§ WHAT THE TASK REQUIRES:
Print exactly the lines below between the line containing "Step 2 makes" and the line containing "VH I105T among L15, V17, A29 and V38.", counting both of those lines. Leave pictures out.

§ MATERIALS PROVIDED:

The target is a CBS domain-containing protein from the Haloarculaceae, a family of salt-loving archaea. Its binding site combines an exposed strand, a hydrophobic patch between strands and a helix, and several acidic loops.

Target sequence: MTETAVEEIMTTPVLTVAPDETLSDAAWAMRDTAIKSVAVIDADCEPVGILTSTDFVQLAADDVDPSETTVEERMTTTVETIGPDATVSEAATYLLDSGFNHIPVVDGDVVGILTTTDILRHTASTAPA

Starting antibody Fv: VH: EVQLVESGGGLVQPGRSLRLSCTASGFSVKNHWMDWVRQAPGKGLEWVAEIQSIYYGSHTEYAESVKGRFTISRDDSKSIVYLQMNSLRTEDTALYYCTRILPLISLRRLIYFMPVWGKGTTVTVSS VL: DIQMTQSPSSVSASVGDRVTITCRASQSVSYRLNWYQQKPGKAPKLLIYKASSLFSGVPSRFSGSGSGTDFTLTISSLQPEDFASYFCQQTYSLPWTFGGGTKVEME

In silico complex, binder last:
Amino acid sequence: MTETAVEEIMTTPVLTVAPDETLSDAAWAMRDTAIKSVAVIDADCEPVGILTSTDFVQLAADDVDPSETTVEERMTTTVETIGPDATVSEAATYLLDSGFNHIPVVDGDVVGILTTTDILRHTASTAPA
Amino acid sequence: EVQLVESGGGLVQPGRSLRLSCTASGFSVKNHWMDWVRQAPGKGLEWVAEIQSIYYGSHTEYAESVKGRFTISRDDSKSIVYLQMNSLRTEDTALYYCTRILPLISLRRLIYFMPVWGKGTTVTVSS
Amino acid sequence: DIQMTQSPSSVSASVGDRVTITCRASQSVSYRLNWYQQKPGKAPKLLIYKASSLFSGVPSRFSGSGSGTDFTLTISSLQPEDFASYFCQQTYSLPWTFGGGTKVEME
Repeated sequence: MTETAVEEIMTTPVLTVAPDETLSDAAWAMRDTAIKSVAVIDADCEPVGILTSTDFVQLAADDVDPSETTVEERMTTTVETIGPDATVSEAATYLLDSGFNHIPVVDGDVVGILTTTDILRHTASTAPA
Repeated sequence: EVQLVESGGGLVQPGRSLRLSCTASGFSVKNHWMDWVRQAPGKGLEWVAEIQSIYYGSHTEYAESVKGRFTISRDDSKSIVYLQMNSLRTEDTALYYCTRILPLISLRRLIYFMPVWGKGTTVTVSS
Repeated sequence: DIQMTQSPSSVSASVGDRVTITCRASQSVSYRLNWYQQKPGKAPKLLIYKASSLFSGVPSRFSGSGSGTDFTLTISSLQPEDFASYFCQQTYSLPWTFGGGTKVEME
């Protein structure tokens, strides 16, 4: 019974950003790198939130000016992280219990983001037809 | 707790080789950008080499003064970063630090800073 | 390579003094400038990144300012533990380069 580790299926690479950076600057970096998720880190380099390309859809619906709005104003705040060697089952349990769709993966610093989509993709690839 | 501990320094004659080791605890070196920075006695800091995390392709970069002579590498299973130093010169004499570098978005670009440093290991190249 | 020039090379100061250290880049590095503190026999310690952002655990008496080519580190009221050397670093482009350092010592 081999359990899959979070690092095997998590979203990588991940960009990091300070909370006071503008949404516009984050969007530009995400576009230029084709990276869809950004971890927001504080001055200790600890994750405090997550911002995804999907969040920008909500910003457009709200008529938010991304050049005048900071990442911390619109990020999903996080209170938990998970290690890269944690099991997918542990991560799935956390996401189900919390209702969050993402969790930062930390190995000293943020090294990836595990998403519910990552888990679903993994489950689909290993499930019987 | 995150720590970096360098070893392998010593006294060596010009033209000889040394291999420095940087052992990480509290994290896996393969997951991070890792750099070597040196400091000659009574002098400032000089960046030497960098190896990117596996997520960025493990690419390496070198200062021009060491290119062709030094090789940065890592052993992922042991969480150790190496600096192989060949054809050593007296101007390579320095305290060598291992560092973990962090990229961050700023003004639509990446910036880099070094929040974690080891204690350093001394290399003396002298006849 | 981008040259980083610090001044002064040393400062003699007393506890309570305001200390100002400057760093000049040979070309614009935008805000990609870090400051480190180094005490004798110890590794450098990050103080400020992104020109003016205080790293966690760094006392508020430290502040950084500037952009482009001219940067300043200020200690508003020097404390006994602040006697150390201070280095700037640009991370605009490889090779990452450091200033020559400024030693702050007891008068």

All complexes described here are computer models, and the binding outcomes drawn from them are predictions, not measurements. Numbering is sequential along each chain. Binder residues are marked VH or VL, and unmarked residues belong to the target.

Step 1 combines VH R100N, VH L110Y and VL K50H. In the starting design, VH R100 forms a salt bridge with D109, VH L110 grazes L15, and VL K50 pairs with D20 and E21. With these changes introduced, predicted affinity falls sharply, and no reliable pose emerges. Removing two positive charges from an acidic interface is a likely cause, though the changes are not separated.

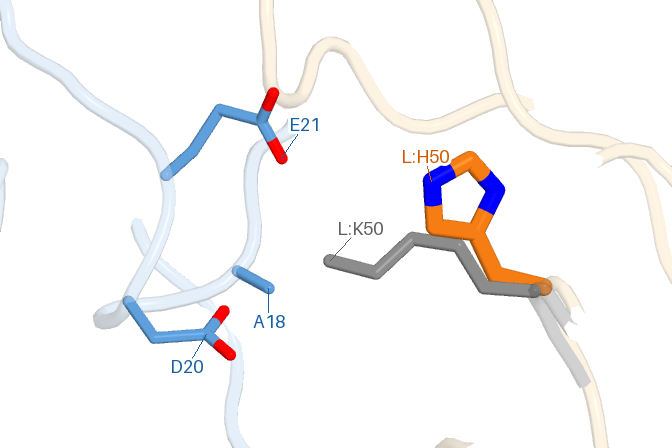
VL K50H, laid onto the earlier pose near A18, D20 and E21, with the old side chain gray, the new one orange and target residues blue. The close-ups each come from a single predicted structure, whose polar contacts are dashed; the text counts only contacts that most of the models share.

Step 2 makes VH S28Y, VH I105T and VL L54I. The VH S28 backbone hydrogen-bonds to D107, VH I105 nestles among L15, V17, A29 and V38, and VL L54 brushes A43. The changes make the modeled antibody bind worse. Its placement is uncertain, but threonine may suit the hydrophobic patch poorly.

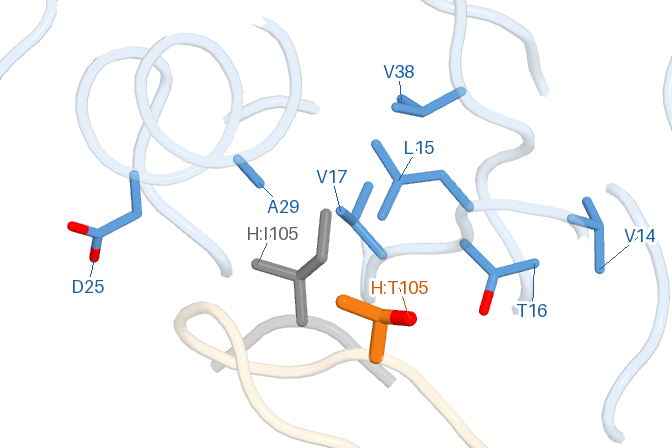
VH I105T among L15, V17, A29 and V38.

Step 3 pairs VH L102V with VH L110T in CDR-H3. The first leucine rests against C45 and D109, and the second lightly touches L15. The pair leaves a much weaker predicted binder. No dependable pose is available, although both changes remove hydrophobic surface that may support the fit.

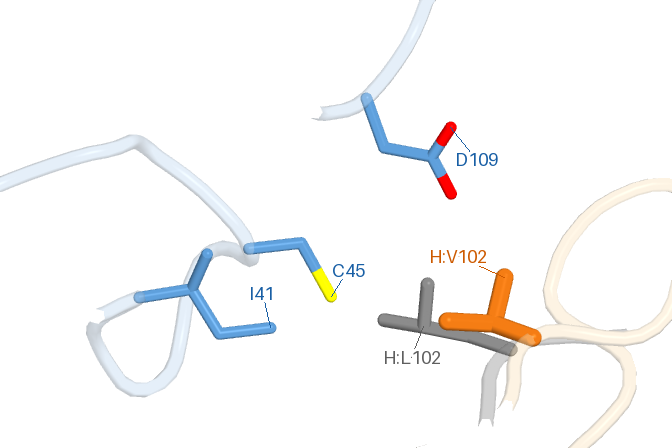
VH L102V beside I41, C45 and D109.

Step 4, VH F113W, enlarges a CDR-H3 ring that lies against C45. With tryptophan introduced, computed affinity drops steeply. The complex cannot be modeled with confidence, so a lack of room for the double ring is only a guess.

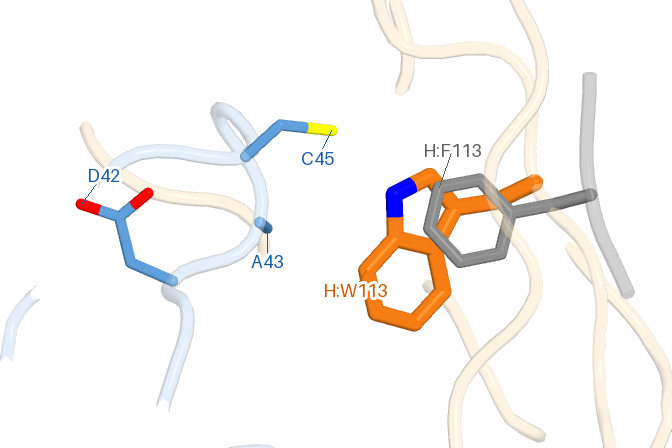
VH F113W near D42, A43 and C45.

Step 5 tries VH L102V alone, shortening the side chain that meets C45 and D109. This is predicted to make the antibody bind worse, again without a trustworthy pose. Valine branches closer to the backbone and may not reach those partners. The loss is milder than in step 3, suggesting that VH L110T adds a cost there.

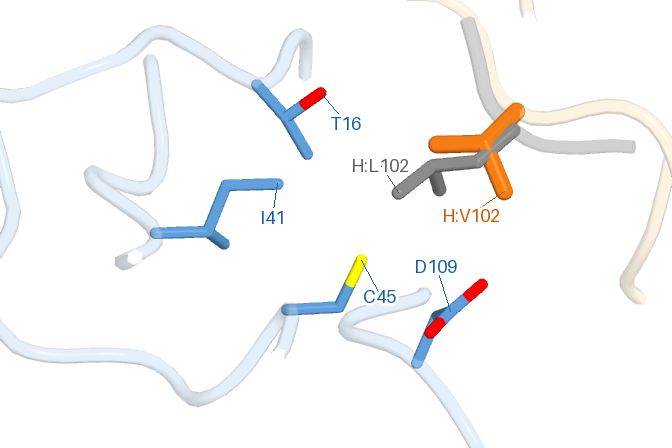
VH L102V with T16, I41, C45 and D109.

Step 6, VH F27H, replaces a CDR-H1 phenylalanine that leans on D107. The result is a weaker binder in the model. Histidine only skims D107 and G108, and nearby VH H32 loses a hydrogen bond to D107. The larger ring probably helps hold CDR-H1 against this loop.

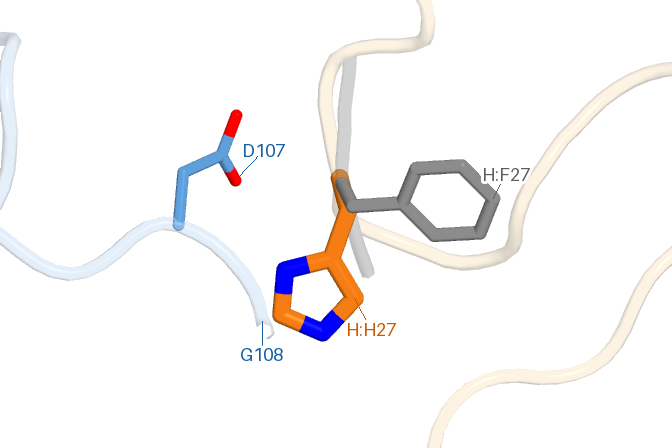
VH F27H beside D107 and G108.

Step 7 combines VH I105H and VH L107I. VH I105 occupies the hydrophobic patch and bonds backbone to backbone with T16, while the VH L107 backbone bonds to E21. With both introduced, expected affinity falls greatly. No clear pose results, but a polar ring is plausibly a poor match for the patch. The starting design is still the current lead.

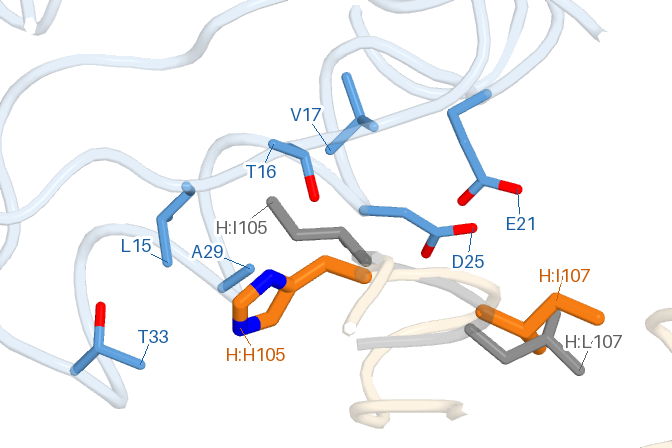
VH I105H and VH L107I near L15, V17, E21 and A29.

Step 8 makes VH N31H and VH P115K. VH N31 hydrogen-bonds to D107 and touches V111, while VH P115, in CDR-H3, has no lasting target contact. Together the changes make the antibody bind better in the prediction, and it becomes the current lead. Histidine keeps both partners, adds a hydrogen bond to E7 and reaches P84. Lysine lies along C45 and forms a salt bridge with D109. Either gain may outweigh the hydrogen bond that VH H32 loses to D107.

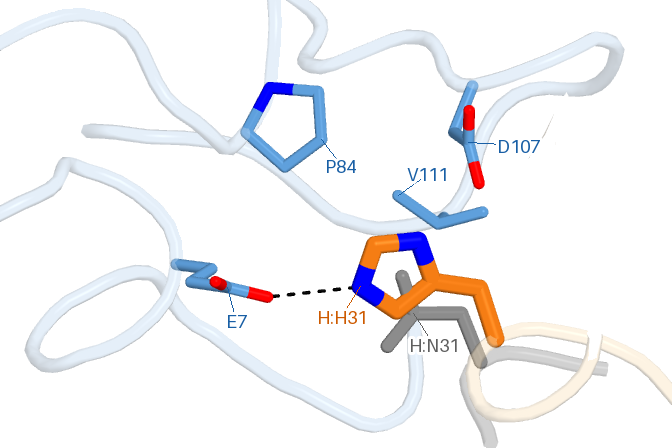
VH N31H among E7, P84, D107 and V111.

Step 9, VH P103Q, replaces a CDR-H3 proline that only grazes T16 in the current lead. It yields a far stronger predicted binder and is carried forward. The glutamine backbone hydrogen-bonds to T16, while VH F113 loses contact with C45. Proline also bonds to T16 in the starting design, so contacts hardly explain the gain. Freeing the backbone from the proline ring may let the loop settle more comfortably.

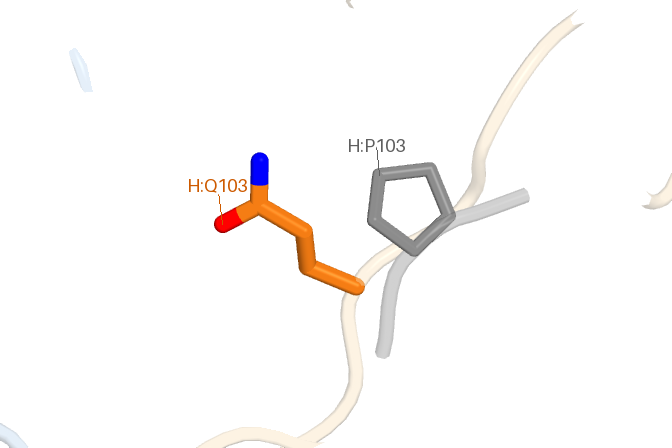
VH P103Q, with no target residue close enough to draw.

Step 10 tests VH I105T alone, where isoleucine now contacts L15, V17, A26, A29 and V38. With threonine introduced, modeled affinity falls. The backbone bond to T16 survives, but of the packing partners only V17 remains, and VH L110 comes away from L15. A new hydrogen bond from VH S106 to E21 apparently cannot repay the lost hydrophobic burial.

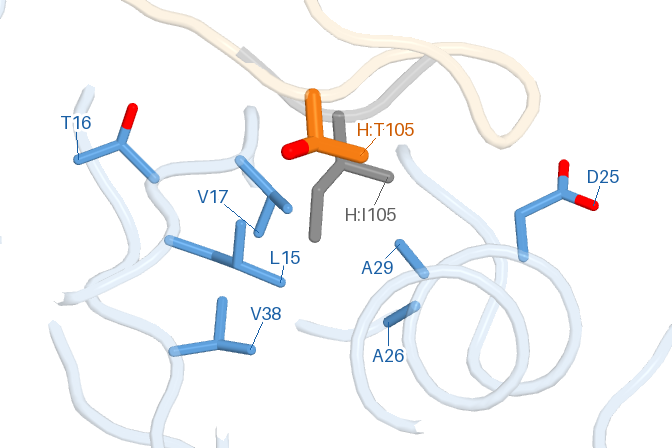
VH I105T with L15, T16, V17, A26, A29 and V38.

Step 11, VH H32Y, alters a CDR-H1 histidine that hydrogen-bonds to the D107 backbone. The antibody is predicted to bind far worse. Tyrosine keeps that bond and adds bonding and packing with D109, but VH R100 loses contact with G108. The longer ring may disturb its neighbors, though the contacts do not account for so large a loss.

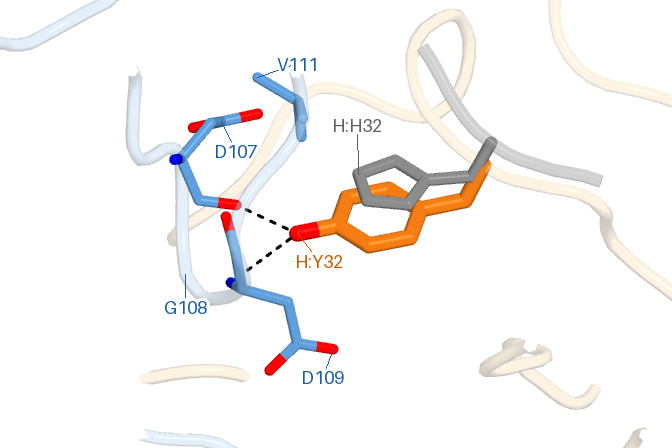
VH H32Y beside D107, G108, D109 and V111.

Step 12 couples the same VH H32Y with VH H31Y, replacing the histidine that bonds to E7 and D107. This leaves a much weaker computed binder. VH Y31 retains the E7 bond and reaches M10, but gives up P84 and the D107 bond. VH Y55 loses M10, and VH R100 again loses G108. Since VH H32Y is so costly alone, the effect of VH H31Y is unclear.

§ SOLUTION TO THE EXERCISE:
Step 2 makes VH S28Y, VH I105T and VL L54I. The VH S28 backbone hydrogen-bonds to D107, VH I105 nestles among L15, V17, A29 and V38, and VL L54 brushes A43. The changes make the modeled antibody bind worse. Its placement is uncertain, but threonine may suit the hydrophobic patch poorly.

VH I105T among L15, V17, A29 and V38.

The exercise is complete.